Nikolaus Rajewsky is a systems biologist at the Max Delbrück Center in Berlin and is one of the world’s most cited researchers in his field. Four years ago he read a paper about the octopus and how it manipulates ribonucleic acids (RNA) – the transcript of the genome that either carries the blueprint for proteins or regulates their production. He was so interested that he began to study them. In a current publication, he describes an unexpected discovery: Tiny RNA molecules control the development of the brain – also in humans.
WORLD ON SUNDAY: You’ve spent years trying to figure out the brain of the octopus to investigate. What fascinates you about this animal?
Nikolaus Rayevsky: The octopus is the only non-vertebrate creature that has evolved higher intelligence. It shows all the characteristics that we associate with intelligence: curiosity, contact, interaction. The octopus also uses tools. Behavioral scientists can tell incredible stories. There is the Aquariums worker, whom an octopus hates and whom he deliberately sprays with water. They even dream, changing their colors during the dream phase. That’s impressive, isn’t it?
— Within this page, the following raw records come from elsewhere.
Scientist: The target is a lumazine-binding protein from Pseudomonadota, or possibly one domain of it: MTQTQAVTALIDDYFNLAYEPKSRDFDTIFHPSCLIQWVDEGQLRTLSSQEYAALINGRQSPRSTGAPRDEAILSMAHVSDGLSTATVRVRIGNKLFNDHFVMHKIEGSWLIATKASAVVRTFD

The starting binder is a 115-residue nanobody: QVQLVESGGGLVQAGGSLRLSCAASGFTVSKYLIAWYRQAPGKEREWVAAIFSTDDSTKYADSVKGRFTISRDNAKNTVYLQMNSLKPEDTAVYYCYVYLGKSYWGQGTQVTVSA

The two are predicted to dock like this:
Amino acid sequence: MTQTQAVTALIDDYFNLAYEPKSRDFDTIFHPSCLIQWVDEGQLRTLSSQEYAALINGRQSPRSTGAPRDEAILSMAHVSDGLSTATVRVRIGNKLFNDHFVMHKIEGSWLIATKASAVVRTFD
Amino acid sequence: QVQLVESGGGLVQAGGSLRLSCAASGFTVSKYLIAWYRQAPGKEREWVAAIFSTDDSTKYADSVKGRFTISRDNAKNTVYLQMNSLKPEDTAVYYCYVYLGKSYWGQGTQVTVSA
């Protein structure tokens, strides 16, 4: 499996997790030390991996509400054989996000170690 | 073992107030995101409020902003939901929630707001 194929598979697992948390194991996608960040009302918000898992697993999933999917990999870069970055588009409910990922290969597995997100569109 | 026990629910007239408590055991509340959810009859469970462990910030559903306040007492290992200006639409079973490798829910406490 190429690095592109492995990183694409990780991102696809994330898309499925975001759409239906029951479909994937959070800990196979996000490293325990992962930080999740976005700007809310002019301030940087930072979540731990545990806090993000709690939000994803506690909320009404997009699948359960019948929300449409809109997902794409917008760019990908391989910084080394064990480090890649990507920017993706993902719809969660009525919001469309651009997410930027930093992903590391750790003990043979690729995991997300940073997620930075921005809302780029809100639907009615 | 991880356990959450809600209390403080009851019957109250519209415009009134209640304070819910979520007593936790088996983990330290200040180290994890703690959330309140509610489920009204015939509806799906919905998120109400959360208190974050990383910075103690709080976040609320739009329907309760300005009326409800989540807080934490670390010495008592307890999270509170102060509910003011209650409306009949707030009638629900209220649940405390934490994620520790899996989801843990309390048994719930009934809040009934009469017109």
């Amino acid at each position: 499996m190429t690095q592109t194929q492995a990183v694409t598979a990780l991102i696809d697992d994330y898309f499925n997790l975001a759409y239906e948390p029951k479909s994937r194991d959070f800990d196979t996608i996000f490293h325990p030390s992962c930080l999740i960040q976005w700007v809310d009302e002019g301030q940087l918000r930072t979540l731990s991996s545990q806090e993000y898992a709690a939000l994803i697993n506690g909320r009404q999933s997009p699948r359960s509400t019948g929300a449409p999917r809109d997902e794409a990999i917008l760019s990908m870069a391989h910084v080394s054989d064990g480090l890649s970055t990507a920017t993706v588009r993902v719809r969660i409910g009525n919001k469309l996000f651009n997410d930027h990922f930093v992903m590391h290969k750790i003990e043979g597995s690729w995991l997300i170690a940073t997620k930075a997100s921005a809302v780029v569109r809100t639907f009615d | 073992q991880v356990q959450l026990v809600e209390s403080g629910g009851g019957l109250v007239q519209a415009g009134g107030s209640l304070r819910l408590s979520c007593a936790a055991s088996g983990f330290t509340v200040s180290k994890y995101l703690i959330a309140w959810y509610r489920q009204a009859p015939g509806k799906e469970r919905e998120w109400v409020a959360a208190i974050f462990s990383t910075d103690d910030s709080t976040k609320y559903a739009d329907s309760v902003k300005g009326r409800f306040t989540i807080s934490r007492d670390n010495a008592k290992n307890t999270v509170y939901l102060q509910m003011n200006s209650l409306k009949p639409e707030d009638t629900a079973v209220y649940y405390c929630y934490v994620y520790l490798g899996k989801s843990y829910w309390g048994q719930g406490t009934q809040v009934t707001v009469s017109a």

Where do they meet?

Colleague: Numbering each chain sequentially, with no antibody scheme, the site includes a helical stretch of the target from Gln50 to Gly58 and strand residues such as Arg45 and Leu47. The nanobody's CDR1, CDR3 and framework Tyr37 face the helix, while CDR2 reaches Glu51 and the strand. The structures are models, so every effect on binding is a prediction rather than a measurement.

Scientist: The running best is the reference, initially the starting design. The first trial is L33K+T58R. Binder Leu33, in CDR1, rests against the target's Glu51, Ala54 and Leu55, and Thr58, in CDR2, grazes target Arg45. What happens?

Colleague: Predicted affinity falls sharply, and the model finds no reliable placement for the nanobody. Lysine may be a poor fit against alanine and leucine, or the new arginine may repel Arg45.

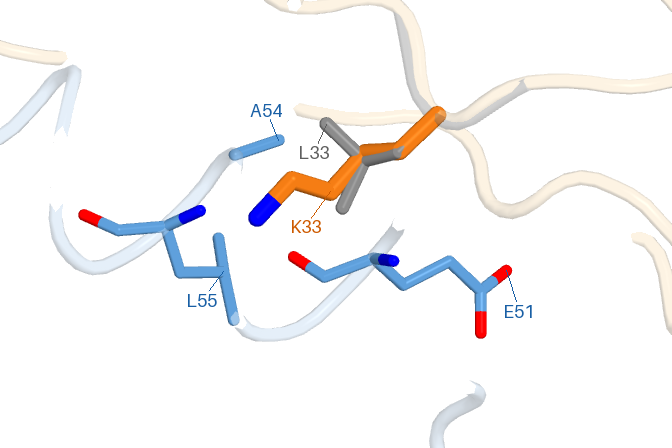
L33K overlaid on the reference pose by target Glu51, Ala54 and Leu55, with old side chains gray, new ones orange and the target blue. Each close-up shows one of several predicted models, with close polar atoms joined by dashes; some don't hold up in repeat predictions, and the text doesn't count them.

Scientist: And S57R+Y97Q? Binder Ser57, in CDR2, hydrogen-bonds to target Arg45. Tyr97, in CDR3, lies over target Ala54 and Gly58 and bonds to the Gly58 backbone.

WORLD ON SUNDAY: Very! In your current work, you describe how your brain development is RNA-driven.
Rayevsky: We were able to show that the development towards a complex brain is related to the occurrence of a special type of RNA, so-called microRNAs. But the really unbelievable thing is that this development happened twice in this world, independently of each other.
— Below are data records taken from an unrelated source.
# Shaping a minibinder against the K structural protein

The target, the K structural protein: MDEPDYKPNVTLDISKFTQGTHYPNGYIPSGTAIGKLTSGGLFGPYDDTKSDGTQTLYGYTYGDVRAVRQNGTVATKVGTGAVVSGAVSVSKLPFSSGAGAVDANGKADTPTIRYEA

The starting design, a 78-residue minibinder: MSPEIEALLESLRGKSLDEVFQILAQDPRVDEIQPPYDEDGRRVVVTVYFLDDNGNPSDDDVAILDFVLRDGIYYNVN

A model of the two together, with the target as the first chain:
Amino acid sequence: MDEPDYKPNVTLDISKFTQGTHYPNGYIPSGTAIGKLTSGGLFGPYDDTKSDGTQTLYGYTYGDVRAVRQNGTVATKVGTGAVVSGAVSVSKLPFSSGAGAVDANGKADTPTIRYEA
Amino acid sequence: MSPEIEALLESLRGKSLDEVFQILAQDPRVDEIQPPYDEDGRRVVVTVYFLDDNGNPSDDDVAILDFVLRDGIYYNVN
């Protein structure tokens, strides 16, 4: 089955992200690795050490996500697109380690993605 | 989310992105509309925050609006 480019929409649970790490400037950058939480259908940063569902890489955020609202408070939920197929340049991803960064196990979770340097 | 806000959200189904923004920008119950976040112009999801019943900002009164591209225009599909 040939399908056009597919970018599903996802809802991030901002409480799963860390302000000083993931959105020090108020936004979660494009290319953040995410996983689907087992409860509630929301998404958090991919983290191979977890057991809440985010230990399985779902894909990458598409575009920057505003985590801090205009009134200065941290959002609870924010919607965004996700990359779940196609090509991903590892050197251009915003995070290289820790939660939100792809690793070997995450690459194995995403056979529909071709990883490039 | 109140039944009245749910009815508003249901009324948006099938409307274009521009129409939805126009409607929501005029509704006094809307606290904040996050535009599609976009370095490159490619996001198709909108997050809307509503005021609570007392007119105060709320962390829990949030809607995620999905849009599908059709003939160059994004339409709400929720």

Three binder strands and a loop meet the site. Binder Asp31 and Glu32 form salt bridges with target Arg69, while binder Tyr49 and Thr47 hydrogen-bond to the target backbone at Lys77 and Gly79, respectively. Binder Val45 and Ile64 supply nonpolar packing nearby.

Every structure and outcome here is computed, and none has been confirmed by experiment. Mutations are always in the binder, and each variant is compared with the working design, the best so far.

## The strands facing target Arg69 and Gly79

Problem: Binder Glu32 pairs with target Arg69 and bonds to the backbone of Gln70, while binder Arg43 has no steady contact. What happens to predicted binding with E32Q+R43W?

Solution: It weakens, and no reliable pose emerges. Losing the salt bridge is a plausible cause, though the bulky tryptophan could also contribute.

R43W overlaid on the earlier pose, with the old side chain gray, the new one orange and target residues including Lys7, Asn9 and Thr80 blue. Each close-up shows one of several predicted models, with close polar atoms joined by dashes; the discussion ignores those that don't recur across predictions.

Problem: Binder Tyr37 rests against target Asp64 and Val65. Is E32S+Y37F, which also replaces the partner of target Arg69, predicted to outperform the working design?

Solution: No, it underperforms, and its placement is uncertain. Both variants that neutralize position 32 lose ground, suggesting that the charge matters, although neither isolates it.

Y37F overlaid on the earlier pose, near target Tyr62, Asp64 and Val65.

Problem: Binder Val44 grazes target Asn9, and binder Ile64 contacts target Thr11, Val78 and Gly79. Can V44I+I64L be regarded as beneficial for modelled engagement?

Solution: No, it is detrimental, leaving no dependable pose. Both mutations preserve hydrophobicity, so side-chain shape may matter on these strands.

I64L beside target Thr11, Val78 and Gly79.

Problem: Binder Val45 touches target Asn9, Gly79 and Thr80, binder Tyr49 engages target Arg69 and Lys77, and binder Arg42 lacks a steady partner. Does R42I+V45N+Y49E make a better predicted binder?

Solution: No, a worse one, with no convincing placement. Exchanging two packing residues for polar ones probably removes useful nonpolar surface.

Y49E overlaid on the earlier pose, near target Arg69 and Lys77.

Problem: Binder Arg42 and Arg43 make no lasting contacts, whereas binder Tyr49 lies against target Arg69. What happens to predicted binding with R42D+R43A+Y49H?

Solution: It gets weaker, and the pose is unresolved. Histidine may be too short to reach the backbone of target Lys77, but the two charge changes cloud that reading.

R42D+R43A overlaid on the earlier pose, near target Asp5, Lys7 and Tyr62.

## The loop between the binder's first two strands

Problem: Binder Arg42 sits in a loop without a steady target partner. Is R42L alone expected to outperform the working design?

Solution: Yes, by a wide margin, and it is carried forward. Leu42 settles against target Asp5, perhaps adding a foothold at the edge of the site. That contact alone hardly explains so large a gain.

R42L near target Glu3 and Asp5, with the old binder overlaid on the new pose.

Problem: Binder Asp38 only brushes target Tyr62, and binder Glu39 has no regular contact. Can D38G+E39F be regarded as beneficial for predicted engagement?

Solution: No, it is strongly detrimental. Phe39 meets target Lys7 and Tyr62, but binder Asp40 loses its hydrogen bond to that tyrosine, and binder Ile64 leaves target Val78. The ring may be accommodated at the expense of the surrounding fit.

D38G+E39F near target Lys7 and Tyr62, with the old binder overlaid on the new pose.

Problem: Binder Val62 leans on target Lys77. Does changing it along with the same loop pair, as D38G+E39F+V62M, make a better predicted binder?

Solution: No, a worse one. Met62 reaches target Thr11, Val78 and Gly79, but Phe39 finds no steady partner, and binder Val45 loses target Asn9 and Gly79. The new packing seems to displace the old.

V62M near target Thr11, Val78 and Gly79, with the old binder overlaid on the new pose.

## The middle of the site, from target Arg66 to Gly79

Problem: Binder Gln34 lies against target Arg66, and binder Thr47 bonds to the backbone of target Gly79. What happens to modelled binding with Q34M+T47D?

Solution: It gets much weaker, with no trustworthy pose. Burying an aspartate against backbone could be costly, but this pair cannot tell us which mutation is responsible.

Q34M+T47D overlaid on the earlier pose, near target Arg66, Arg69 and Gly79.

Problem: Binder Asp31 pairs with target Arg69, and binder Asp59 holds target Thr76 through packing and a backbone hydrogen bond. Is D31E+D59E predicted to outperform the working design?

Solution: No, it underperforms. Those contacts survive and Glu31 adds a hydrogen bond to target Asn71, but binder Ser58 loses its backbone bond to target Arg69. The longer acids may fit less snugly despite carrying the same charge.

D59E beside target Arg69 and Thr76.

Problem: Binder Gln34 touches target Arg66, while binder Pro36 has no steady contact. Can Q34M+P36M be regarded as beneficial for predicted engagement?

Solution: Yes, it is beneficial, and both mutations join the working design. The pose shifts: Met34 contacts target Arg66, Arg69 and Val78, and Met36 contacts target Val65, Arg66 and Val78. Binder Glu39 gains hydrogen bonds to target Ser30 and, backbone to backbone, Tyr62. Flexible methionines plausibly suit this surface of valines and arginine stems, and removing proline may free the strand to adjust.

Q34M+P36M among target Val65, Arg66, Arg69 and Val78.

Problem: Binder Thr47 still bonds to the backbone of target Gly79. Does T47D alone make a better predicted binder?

WORLD ON SUNDAY: How are these microRNAs related to brain development?
Rayevsky: We compared the microRNAs of the octopus to those of other animal species, both vertebrate and invertebrate, and created a pedigree. And you can see very clearly how the number of microRNAs in the vertebrate branch gradually increased, while in the invertebrate branch it increased jellyfish and worms remained very low. But then both vertebrates and invertebrates exploded in proliferation—particularly when the great apes and octopus evolved.
WORLD ON SUNDAY: One might think of this as a random correlation.
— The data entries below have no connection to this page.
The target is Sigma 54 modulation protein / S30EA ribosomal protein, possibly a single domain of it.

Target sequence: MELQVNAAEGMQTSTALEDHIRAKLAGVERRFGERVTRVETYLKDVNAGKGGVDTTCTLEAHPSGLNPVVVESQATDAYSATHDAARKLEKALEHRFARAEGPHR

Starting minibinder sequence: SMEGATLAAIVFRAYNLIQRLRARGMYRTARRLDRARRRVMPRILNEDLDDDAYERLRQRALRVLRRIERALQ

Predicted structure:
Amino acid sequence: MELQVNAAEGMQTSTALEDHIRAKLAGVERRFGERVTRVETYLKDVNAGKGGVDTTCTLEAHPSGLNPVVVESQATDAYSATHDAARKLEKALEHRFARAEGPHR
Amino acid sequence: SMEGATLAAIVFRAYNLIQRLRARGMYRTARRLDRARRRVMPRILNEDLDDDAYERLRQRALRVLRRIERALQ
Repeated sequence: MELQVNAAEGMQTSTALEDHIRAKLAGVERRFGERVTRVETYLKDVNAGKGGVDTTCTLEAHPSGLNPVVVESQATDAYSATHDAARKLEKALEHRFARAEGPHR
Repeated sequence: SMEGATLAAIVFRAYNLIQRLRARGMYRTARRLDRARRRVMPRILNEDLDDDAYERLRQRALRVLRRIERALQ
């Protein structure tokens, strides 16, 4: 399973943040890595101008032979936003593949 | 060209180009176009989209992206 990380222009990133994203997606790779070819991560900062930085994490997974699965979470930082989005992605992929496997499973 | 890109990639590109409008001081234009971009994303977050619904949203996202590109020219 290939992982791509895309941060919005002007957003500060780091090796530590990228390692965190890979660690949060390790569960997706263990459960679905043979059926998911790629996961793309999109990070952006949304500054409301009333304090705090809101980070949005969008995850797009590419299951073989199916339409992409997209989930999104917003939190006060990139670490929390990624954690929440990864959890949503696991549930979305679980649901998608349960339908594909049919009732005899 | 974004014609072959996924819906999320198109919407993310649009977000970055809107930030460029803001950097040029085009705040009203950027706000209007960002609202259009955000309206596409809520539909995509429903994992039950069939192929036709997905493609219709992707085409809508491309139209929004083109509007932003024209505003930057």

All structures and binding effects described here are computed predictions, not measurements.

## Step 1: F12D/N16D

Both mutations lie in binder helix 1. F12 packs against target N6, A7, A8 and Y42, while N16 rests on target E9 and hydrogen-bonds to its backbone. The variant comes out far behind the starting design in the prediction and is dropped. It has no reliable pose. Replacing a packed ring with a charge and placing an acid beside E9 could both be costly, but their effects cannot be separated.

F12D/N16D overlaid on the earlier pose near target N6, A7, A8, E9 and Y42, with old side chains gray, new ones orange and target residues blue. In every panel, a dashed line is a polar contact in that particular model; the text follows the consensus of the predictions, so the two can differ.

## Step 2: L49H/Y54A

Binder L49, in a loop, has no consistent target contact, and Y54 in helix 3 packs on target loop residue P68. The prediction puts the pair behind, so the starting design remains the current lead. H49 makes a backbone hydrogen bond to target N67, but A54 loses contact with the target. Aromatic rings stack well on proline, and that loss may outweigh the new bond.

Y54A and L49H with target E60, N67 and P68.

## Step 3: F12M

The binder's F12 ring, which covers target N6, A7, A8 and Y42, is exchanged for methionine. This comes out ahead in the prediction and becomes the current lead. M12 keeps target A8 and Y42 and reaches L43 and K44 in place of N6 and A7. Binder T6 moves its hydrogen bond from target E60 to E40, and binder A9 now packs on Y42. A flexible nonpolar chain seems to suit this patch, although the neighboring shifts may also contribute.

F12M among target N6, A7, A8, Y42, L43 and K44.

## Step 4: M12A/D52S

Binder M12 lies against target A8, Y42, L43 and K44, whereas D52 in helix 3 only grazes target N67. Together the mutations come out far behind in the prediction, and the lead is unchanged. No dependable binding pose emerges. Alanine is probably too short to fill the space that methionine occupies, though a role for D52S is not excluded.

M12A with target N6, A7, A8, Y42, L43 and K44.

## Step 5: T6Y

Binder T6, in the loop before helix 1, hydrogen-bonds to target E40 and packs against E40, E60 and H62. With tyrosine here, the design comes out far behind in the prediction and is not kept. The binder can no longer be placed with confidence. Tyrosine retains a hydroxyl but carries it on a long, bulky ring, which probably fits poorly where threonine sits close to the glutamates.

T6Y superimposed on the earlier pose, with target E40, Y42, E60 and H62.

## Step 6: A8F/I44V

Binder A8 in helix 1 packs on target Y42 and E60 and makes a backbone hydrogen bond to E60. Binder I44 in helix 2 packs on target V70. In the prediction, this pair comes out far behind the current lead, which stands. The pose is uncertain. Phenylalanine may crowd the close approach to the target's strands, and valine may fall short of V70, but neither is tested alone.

Rayevsky: But a stark correlation. How old is our common ancestor, this early form of a worm or jellyfish – a billion years? I didn’t calculate it. The point is, we can show that brain complexity and the number of microRNAs are related; we have thus found a molecular mechanism that links our own brain development with that of the octopus. It’s like meeting an alien and realizing: the complexity of its brain was created using the same class of genes. Without ever being in contact. There is something very fundamental behind it.
WORLD ON SUNDAY: What could that be?
Rayevsky: MicroRNAs are important regulators. They influence which proteins are formed in a cell. If you understand the genome present in every cell as the book of life, then every cell reads the chapter from this book that is intended for it – and microRNAs control which that is. But they can also be found in nerve cells in unusual places: in the spinous processes, where two nerve cells make contact and network. It is assumed that there, far away from the cell nucleus, they take over gene regulation, i.e. they determine which protein is produced. This could mean that they influence how nerve cells network. We now want to test this in mini-brains, i.e. organoids, for humans.
WORLD ON SUNDAY: still eat Octopus?
Rayevsky: No not more. That just doesn’t work anymore.